ABOUT THIS TASK: For the string "placed", report how many lines in the records below contain it, and nothing more.

MATERIAL SHOWN:
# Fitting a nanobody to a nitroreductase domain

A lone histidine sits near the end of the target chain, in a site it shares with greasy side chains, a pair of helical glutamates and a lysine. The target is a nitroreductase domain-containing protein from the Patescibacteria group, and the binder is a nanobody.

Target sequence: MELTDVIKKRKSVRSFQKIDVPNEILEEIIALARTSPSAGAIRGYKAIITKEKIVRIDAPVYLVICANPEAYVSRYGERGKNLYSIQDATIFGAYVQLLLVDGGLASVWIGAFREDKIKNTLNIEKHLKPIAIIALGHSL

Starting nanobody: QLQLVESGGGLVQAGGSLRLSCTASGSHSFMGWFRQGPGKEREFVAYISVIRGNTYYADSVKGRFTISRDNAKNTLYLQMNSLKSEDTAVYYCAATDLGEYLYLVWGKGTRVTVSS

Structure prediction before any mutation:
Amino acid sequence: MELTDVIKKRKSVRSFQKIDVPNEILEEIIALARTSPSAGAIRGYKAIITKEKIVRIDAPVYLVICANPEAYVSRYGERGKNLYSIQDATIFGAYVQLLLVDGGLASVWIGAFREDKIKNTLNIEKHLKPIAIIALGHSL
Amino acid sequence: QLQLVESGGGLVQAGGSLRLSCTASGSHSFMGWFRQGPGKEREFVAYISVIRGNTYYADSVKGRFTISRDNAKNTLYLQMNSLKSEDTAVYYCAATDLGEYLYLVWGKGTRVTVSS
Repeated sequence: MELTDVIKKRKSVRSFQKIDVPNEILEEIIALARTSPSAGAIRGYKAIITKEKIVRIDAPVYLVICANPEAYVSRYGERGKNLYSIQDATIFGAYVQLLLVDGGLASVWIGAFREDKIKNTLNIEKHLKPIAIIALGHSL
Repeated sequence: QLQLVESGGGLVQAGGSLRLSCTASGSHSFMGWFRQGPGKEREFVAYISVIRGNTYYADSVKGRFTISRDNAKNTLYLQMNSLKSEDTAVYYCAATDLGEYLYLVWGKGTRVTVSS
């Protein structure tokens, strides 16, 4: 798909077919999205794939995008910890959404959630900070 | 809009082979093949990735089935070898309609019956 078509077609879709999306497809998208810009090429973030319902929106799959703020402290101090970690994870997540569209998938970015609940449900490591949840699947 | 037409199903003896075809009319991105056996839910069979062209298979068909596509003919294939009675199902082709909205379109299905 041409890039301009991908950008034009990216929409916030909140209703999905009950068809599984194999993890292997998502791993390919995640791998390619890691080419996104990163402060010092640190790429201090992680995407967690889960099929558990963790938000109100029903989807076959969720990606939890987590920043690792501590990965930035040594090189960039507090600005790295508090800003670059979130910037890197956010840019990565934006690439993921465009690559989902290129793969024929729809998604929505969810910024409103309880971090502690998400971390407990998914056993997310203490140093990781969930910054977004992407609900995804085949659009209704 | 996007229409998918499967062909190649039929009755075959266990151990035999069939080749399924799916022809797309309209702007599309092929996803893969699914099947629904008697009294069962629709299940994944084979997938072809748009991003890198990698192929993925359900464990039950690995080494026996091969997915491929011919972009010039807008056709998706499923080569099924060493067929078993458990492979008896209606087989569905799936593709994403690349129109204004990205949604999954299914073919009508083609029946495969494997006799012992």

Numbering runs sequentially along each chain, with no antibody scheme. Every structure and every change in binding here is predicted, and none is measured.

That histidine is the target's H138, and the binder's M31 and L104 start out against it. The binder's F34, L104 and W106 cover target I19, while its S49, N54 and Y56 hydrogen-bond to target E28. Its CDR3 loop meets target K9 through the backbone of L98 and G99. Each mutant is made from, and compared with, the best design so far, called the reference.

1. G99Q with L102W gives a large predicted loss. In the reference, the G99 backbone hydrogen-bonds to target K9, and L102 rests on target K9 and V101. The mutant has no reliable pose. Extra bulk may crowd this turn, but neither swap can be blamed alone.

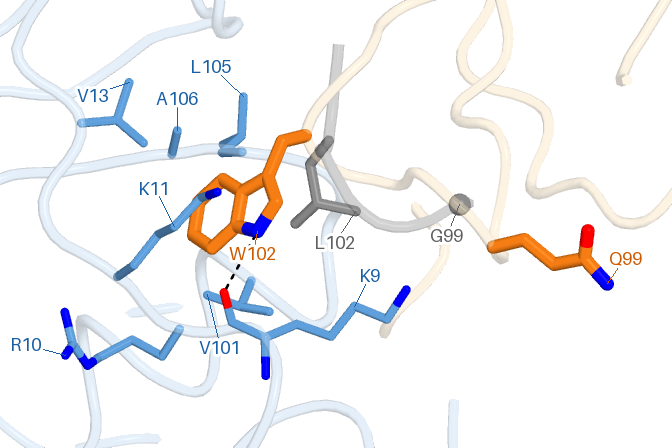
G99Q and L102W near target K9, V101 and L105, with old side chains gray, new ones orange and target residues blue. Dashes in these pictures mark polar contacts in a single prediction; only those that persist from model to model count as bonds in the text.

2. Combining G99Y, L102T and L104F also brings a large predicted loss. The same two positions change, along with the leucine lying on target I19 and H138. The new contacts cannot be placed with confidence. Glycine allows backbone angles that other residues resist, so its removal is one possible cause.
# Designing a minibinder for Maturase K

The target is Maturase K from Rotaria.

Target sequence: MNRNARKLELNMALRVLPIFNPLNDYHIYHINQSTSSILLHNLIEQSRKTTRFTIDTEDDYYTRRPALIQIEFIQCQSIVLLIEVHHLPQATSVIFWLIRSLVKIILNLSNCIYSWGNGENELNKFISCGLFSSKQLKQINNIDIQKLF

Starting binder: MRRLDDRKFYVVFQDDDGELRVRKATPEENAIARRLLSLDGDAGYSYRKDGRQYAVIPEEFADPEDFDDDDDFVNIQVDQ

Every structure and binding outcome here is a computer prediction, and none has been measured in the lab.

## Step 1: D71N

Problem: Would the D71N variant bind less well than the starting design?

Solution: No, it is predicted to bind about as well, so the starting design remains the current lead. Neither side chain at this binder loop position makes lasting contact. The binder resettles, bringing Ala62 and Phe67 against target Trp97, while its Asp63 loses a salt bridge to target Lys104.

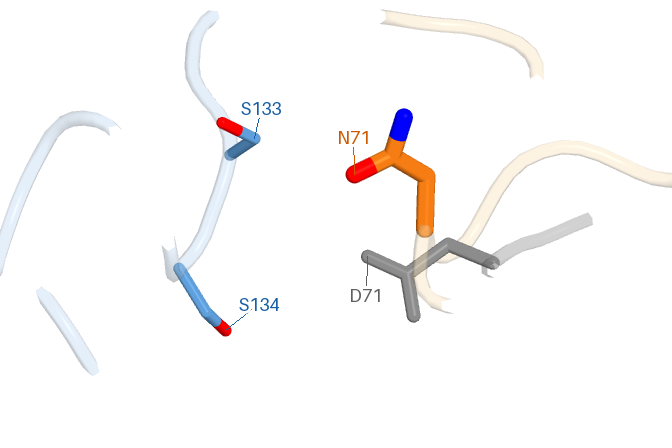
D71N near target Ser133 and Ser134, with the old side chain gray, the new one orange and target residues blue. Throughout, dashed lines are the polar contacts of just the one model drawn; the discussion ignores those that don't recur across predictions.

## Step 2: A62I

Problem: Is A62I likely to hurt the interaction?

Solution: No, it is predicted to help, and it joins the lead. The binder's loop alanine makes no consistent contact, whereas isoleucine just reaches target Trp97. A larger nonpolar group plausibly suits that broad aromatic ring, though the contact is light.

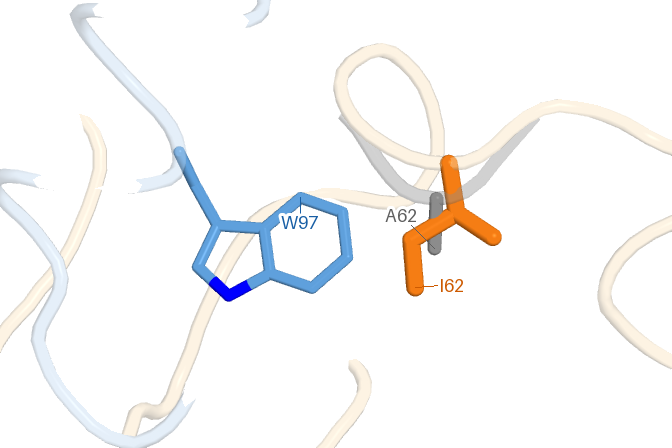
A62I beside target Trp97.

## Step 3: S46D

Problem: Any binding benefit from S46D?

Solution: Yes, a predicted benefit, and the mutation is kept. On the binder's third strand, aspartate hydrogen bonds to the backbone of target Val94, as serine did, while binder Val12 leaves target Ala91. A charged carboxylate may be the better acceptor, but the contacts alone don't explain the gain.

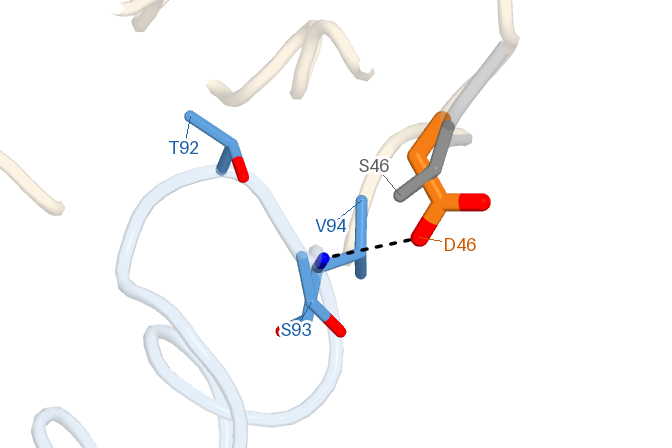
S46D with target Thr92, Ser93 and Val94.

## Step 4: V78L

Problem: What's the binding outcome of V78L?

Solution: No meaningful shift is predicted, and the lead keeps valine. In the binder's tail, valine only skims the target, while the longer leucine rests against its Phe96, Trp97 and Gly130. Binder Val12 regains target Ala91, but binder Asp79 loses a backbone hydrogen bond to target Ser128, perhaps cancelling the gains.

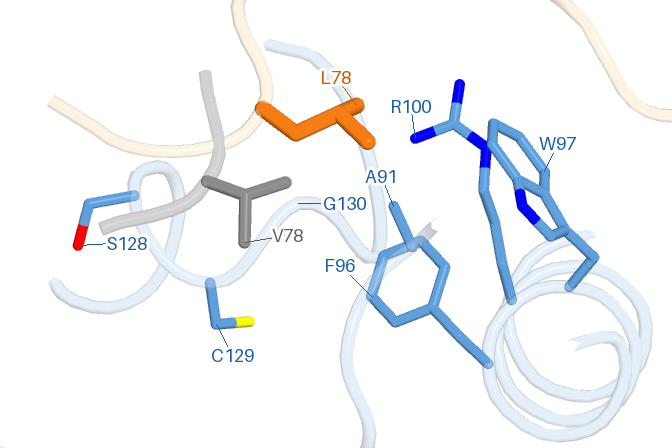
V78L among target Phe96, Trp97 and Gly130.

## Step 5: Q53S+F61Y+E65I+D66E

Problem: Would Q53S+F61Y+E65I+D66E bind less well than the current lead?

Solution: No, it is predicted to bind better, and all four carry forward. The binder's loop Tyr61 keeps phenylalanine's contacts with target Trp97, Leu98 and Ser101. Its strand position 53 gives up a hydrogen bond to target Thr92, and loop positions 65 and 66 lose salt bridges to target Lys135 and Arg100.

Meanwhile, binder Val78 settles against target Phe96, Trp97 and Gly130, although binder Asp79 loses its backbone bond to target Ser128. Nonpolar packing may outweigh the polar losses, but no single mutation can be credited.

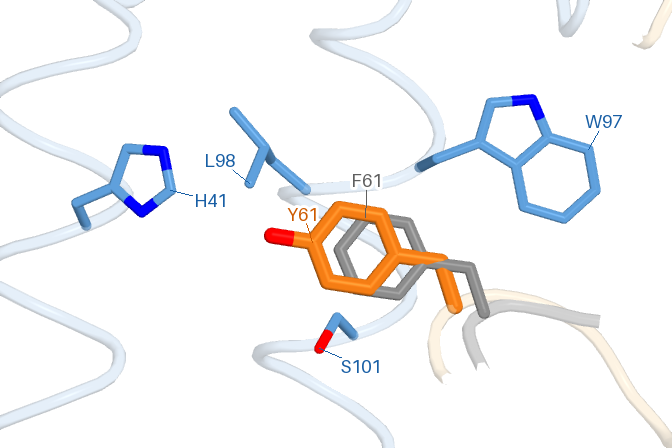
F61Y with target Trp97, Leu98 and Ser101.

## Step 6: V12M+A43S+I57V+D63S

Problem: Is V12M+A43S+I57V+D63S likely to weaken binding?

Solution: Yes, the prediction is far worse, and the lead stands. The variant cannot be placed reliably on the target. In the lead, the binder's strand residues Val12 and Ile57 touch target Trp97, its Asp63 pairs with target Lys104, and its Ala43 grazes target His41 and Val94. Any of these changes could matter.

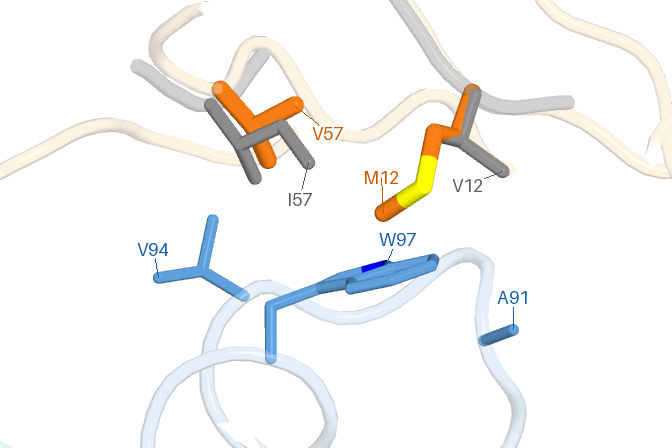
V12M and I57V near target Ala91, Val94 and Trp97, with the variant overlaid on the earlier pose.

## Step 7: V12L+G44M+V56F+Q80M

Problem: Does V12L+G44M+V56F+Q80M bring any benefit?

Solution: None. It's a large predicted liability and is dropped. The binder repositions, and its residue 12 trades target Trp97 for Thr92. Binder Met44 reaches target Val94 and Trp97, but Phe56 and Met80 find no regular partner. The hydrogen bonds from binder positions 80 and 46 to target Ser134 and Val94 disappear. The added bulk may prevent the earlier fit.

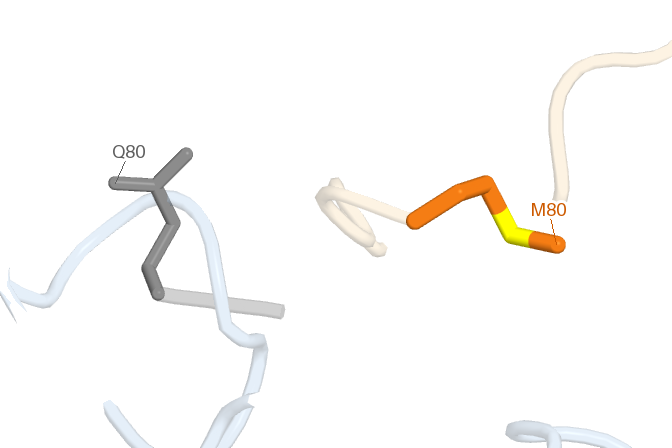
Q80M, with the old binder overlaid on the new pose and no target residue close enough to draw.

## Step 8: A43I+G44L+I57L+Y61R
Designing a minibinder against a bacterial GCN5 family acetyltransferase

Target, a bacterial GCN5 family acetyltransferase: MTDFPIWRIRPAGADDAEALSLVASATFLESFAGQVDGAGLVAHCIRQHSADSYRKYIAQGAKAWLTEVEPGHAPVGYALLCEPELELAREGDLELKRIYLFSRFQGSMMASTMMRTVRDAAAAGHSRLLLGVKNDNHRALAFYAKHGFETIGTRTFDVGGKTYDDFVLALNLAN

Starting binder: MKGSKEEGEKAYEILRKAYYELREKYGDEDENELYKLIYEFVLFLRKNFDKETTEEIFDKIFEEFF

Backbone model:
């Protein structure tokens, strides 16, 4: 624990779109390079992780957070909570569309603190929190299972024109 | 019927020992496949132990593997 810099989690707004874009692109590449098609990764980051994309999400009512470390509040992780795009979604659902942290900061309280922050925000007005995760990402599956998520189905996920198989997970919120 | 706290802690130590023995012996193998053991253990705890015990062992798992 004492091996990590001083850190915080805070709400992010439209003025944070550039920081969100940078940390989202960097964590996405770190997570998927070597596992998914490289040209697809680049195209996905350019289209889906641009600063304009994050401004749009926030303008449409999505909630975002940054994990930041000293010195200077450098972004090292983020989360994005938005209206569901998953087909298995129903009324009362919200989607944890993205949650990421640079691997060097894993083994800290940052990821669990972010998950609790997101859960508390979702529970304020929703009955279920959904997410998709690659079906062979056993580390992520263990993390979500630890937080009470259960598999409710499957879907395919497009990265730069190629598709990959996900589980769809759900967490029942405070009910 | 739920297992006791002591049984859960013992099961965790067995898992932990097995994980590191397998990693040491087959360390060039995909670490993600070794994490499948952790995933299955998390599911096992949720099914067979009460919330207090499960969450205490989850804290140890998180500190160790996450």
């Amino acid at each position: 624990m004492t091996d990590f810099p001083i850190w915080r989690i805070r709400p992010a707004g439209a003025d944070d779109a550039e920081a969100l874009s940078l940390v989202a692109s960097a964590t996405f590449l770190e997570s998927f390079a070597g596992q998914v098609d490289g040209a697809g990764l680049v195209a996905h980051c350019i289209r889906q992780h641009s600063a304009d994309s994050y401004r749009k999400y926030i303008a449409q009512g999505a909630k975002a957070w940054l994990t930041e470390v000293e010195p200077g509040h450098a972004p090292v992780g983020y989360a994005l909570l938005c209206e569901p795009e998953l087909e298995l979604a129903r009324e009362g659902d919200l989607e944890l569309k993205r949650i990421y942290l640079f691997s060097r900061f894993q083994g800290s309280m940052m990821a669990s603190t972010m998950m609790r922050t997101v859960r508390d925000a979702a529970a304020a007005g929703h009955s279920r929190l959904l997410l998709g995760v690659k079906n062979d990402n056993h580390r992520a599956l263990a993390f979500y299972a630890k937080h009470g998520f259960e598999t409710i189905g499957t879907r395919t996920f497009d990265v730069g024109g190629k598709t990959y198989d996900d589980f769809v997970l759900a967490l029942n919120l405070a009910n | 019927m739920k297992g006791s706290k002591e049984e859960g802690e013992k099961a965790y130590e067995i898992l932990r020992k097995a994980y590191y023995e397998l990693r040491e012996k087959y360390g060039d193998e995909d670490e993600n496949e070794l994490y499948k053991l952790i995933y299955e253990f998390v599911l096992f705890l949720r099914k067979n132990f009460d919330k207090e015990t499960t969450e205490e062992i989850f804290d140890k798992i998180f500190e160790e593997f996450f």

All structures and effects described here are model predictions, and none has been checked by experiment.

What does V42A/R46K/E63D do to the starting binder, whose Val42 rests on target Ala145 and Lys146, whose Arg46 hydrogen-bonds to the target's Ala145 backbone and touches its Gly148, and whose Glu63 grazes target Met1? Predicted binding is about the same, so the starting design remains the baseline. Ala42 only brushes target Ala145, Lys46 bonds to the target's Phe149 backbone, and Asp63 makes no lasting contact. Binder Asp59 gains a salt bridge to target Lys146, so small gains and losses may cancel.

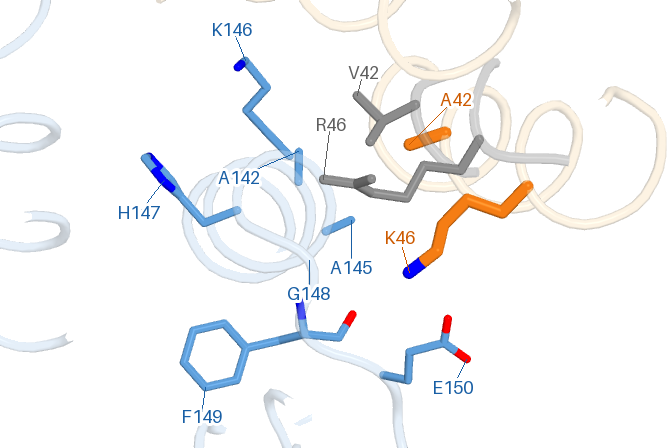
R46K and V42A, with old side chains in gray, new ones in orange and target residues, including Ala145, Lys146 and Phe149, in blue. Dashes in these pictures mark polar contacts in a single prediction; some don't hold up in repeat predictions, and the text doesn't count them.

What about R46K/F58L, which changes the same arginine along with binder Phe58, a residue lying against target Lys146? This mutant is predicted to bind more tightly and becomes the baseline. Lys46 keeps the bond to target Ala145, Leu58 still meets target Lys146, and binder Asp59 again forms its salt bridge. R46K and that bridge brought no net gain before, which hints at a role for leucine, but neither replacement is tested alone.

COMPLETED TASK: 2